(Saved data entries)
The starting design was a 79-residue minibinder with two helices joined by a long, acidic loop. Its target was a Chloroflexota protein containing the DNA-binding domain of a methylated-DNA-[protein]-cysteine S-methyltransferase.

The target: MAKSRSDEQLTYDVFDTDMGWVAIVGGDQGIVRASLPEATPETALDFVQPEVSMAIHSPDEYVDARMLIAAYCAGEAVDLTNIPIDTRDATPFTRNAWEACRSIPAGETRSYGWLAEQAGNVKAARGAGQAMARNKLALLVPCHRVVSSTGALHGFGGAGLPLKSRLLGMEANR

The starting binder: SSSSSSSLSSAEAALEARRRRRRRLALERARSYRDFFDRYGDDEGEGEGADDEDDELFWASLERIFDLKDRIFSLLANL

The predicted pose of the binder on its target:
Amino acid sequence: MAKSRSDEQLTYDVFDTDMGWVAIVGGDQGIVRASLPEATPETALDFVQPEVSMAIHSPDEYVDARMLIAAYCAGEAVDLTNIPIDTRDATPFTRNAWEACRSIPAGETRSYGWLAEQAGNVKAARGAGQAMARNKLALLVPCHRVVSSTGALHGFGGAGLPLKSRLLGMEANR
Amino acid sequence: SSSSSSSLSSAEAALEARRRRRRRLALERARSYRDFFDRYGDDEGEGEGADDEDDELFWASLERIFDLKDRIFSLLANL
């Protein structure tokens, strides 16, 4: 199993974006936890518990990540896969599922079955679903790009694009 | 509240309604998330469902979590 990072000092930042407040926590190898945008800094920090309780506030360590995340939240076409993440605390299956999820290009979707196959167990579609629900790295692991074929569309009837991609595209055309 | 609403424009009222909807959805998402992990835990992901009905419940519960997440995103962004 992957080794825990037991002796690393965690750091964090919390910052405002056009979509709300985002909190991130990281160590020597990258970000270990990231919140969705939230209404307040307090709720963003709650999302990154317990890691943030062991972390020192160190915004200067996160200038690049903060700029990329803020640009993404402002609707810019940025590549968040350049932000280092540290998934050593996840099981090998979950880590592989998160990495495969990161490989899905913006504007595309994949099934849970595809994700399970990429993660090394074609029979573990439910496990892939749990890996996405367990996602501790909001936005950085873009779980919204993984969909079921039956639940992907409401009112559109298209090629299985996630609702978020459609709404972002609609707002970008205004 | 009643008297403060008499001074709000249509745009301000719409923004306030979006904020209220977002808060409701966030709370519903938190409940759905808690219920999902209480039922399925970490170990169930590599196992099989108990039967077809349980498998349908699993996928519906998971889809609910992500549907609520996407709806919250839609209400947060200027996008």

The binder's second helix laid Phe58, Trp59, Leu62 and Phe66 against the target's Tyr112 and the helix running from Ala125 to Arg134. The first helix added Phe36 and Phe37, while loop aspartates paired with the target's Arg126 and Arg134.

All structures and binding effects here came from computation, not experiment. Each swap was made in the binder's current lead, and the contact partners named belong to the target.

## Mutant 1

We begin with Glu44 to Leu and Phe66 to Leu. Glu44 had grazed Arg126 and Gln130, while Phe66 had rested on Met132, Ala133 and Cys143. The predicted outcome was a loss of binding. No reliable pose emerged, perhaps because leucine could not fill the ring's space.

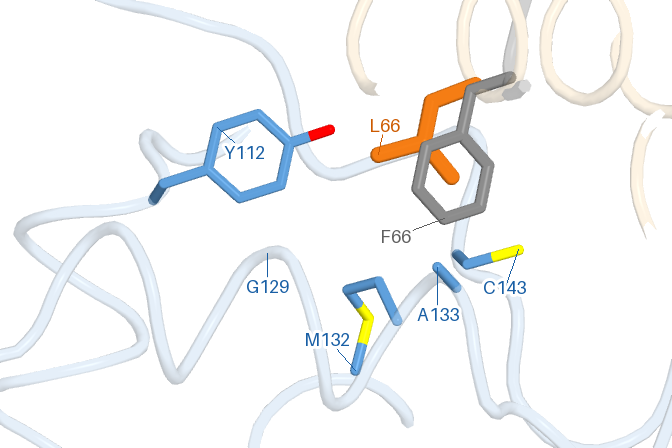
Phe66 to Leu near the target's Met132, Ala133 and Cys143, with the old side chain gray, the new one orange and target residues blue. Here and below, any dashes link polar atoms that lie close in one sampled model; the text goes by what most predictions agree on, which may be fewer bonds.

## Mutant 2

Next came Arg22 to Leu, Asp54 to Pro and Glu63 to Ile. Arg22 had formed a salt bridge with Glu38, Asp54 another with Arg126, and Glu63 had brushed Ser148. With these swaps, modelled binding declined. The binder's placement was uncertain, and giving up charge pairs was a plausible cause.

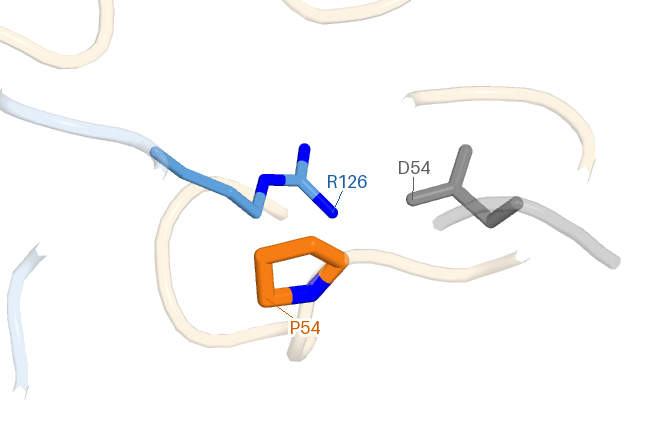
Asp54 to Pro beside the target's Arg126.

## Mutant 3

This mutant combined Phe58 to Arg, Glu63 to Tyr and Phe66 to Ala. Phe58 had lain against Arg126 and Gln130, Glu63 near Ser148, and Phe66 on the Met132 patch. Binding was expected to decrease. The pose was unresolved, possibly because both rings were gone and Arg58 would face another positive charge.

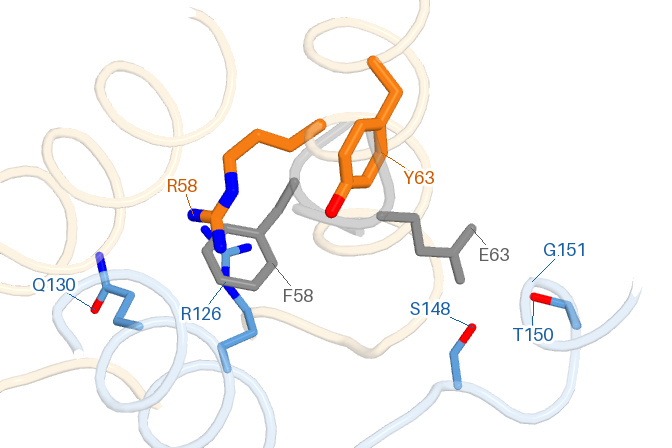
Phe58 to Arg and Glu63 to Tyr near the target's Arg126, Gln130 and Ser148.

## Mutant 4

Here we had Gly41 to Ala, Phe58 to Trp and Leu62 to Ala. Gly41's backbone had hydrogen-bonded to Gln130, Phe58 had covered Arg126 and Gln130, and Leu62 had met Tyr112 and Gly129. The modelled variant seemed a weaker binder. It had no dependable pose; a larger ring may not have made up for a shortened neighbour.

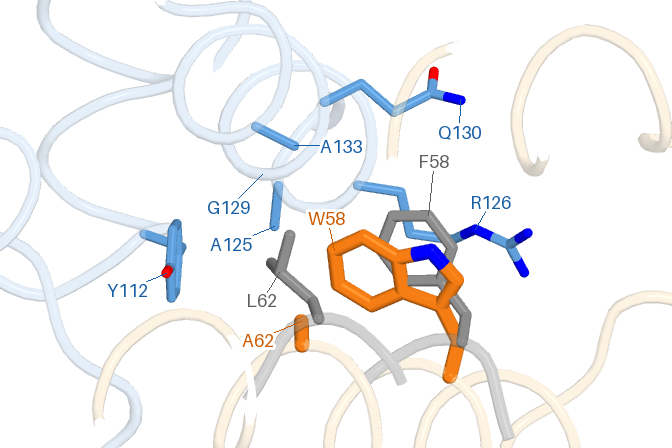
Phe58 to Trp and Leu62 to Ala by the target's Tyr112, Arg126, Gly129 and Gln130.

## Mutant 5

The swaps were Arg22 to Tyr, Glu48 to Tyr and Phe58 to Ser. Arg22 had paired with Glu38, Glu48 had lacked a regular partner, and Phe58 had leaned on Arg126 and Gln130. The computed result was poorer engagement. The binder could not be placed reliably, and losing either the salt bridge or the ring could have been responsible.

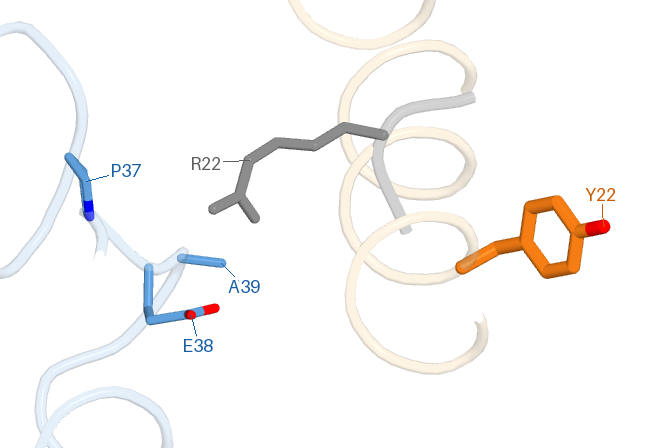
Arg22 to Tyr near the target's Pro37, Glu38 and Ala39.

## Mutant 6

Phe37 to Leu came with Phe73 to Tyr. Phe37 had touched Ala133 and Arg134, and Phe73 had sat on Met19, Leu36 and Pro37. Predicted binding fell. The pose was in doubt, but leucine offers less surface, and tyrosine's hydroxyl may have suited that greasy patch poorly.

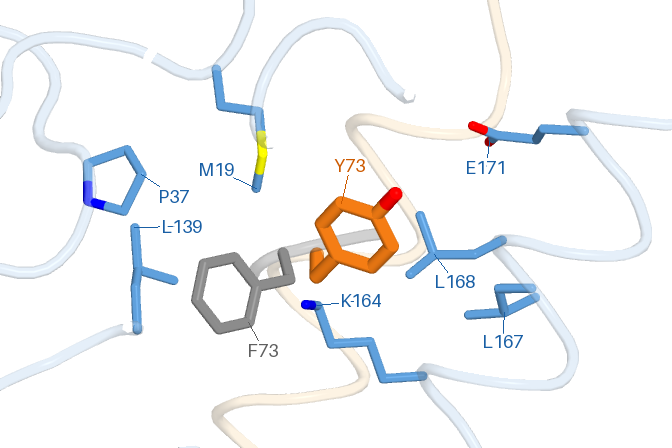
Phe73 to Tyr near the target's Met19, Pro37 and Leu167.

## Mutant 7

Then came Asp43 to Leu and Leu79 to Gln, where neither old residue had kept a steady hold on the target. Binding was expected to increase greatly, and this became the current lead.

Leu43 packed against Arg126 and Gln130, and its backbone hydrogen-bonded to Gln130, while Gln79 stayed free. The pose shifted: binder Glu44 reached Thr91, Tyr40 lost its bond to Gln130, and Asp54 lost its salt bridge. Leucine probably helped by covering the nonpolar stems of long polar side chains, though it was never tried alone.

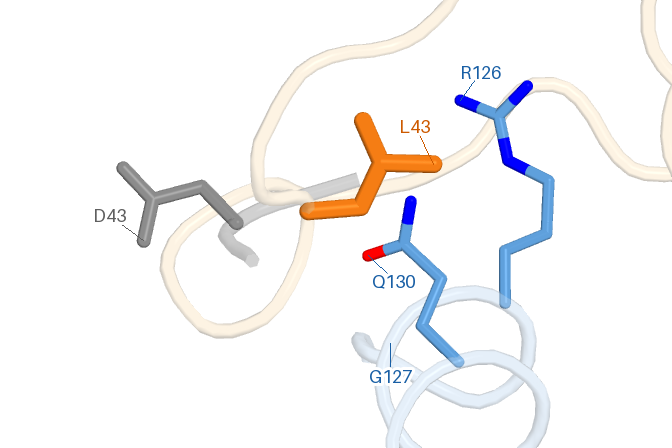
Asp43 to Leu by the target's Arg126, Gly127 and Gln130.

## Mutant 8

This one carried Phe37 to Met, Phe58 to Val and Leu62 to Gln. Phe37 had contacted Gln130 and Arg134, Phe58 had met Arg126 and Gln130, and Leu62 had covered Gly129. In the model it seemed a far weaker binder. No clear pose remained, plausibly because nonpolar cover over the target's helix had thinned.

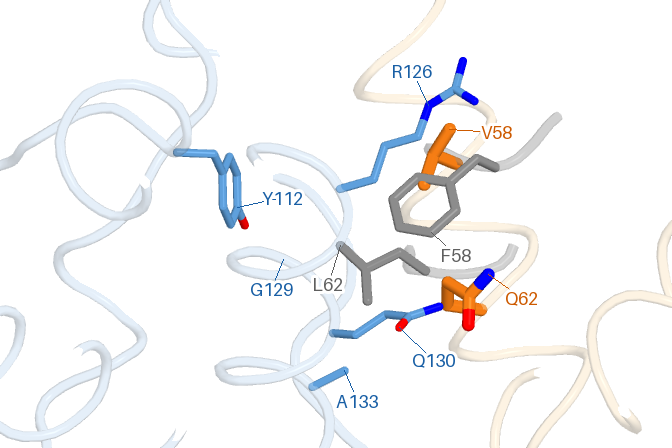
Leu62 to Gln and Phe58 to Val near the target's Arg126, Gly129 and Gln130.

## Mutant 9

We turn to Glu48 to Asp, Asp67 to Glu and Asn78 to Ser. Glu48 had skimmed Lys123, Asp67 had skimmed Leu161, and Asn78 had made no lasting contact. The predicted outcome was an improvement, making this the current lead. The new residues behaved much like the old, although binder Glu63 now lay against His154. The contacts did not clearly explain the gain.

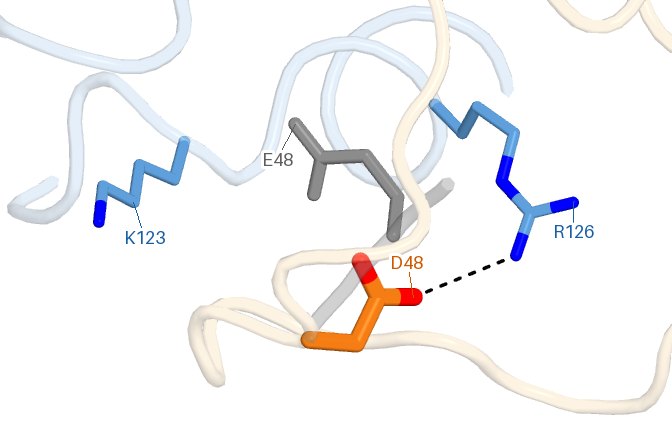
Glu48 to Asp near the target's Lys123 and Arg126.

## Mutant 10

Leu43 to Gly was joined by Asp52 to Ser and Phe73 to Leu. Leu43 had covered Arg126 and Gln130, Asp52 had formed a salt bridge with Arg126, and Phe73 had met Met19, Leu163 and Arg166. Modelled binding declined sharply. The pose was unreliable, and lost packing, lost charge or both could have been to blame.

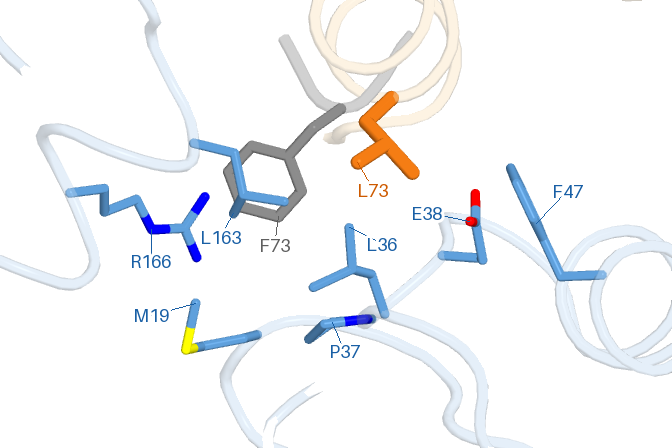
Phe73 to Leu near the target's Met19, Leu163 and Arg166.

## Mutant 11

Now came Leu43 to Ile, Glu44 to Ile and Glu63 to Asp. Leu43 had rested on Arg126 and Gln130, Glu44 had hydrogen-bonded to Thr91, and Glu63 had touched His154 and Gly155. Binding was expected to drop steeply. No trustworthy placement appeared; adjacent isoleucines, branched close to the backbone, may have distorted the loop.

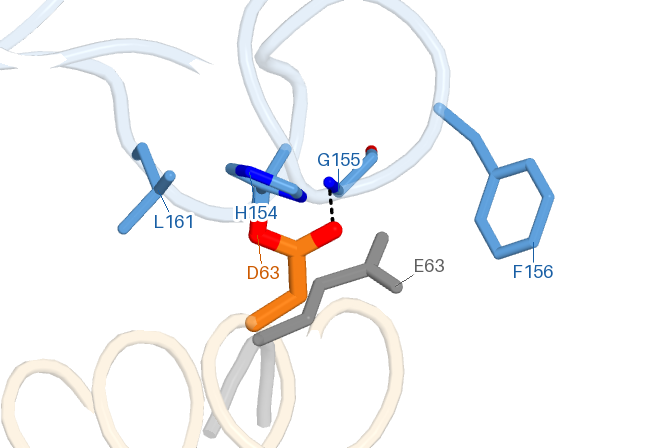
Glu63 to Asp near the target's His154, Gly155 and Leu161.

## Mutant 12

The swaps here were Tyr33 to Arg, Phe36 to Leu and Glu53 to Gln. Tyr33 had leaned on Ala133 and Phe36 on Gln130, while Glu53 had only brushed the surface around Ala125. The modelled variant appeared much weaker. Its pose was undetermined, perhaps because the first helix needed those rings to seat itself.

What is expected: Exactly as they appear above, write out all the entries, without pictures.

Output below:
The starting design was a 79-residue minibinder with two helices joined by a long, acidic loop. Its target was a Chloroflexota protein containing the DNA-binding domain of a methylated-DNA-[protein]-cysteine S-methyltransferase.

The target: MAKSRSDEQLTYDVFDTDMGWVAIVGGDQGIVRASLPEATPETALDFVQPEVSMAIHSPDEYVDARMLIAAYCAGEAVDLTNIPIDTRDATPFTRNAWEACRSIPAGETRSYGWLAEQAGNVKAARGAGQAMARNKLALLVPCHRVVSSTGALHGFGGAGLPLKSRLLGMEANR

The starting binder: SSSSSSSLSSAEAALEARRRRRRRLALERARSYRDFFDRYGDDEGEGEGADDEDDELFWASLERIFDLKDRIFSLLANL

The predicted pose of the binder on its target:
Amino acid sequence: MAKSRSDEQLTYDVFDTDMGWVAIVGGDQGIVRASLPEATPETALDFVQPEVSMAIHSPDEYVDARMLIAAYCAGEAVDLTNIPIDTRDATPFTRNAWEACRSIPAGETRSYGWLAEQAGNVKAARGAGQAMARNKLALLVPCHRVVSSTGALHGFGGAGLPLKSRLLGMEANR
Amino acid sequence: SSSSSSSLSSAEAALEARRRRRRRLALERARSYRDFFDRYGDDEGEGEGADDEDDELFWASLERIFDLKDRIFSLLANL
């Protein structure tokens, strides 16, 4: 199993974006936890518990990540896969599922079955679903790009694009 | 509240309604998330469902979590 990072000092930042407040926590190898945008800094920090309780506030360590995340939240076409993440605390299956999820290009979707196959167990579609629900790295692991074929569309009837991609595209055309 | 609403424009009222909807959805998402992990835990992901009905419940519960997440995103962004 992957080794825990037991002796690393965690750091964090919390910052405002056009979509709300985002909190991130990281160590020597990258970000270990990231919140969705939230209404307040307090709720963003709650999302990154317990890691943030062991972390020192160190915004200067996160200038690049903060700029990329803020640009993404402002609707810019940025590549968040350049932000280092540290998934050593996840099981090998979950880590592989998160990495495969990161490989899905913006504007595309994949099934849970595809994700399970990429993660090394074609029979573990439910496990892939749990890996996405367990996602501790909001936005950085873009779980919204993984969909079921039956639940992907409401009112559109298209090629299985996630609702978020459609709404972002609609707002970008205004 | 009643008297403060008499001074709000249509745009301000719409923004306030979006904020209220977002808060409701966030709370519903938190409940759905808690219920999902209480039922399925970490170990169930590599196992099989108990039967077809349980498998349908699993996928519906998971889809609910992500549907609520996407709806919250839609209400947060200027996008």

The binder's second helix laid Phe58, Trp59, Leu62 and Phe66 against the target's Tyr112 and the helix running from Ala125 to Arg134. The first helix added Phe36 and Phe37, while loop aspartates paired with the target's Arg126 and Arg134.

All structures and binding effects here came from computation, not experiment. Each swap was made in the binder's current lead, and the contact partners named belong to the target.

## Mutant 1

We begin with Glu44 to Leu and Phe66 to Leu. Glu44 had grazed Arg126 and Gln130, while Phe66 had rested on Met132, Ala133 and Cys143. The predicted outcome was a loss of binding. No reliable pose emerged, perhaps because leucine could not fill the ring's space.

Phe66 to Leu near the target's Met132, Ala133 and Cys143, with the old side chain gray, the new one orange and target residues blue. Here and below, any dashes link polar atoms that lie close in one sampled model; the text goes by what most predictions agree on, which may be fewer bonds.

## Mutant 2

Next came Arg22 to Leu, Asp54 to Pro and Glu63 to Ile. Arg22 had formed a salt bridge with Glu38, Asp54 another with Arg126, and Glu63 had brushed Ser148. With these swaps, modelled binding declined. The binder's placement was uncertain, and giving up charge pairs was a plausible cause.

Asp54 to Pro beside the target's Arg126.

## Mutant 3

This mutant combined Phe58 to Arg, Glu63 to Tyr and Phe66 to Ala. Phe58 had lain against Arg126 and Gln130, Glu63 near Ser148, and Phe66 on the Met132 patch. Binding was expected to decrease. The pose was unresolved, possibly because both rings were gone and Arg58 would face another positive charge.

Phe58 to Arg and Glu63 to Tyr near the target's Arg126, Gln130 and Ser148.

## Mutant 4

Here we had Gly41 to Ala, Phe58 to Trp and Leu62 to Ala. Gly41's backbone had hydrogen-bonded to Gln130, Phe58 had covered Arg126 and Gln130, and Leu62 had met Tyr112 and Gly129. The modelled variant seemed a weaker binder. It had no dependable pose; a larger ring may not have made up for a shortened neighbour.

Phe58 to Trp and Leu62 to Ala by the target's Tyr112, Arg126, Gly129 and Gln130.

## Mutant 5

The swaps were Arg22 to Tyr, Glu48 to Tyr and Phe58 to Ser. Arg22 had paired with Glu38, Glu48 had lacked a regular partner, and Phe58 had leaned on Arg126 and Gln130. The computed result was poorer engagement. The binder could not be placed reliably, and losing either the salt bridge or the ring could have been responsible.

Arg22 to Tyr near the target's Pro37, Glu38 and Ala39.

## Mutant 6

Phe37 to Leu came with Phe73 to Tyr. Phe37 had touched Ala133 and Arg134, and Phe73 had sat on Met19, Leu36 and Pro37. Predicted binding fell. The pose was in doubt, but leucine offers less surface, and tyrosine's hydroxyl may have suited that greasy patch poorly.

Phe73 to Tyr near the target's Met19, Pro37 and Leu167.

## Mutant 7

Then came Asp43 to Leu and Leu79 to Gln, where neither old residue had kept a steady hold on the target. Binding was expected to increase greatly, and this became the current lead.

Leu43 packed against Arg126 and Gln130, and its backbone hydrogen-bonded to Gln130, while Gln79 stayed free. The pose shifted: binder Glu44 reached Thr91, Tyr40 lost its bond to Gln130, and Asp54 lost its salt bridge. Leucine probably helped by covering the nonpolar stems of long polar side chains, though it was never tried alone.

Asp43 to Leu by the target's Arg126, Gly127 and Gln130.

## Mutant 8

This one carried Phe37 to Met, Phe58 to Val and Leu62 to Gln. Phe37 had contacted Gln130 and Arg134, Phe58 had met Arg126 and Gln130, and Leu62 had covered Gly129. In the model it seemed a far weaker binder. No clear pose remained, plausibly because nonpolar cover over the target's helix had thinned.

Leu62 to Gln and Phe58 to Val near the target's Arg126, Gly129 and Gln130.

## Mutant 9

We turn to Glu48 to Asp, Asp67 to Glu and Asn78 to Ser. Glu48 had skimmed Lys123, Asp67 had skimmed Leu161, and Asn78 had made no lasting contact. The predicted outcome was an improvement, making this the current lead. The new residues behaved much like the old, although binder Glu63 now lay against His154. The contacts did not clearly explain the gain.

Glu48 to Asp near the target's Lys123 and Arg126.

## Mutant 10

Leu43 to Gly was joined by Asp52 to Ser and Phe73 to Leu. Leu43 had covered Arg126 and Gln130, Asp52 had formed a salt bridge with Arg126, and Phe73 had met Met19, Leu163 and Arg166. Modelled binding declined sharply. The pose was unreliable, and lost packing, lost charge or both could have been to blame.

Phe73 to Leu near the target's Met19, Leu163 and Arg166.

## Mutant 11

Now came Leu43 to Ile, Glu44 to Ile and Glu63 to Asp. Leu43 had rested on Arg126 and Gln130, Glu44 had hydrogen-bonded to Thr91, and Glu63 had touched His154 and Gly155. Binding was expected to drop steeply. No trustworthy placement appeared; adjacent isoleucines, branched close to the backbone, may have distorted the loop.

Glu63 to Asp near the target's His154, Gly155 and Leu161.

## Mutant 12

The swaps here were Tyr33 to Arg, Phe36 to Leu and Glu53 to Gln. Tyr33 had leaned on Ala133 and Phe36 on Gln130, while Glu53 had only brushed the surface around Ala125. The modelled variant appeared much weaker. Its pose was undetermined, perhaps because the first helix needed those rings to seat itself.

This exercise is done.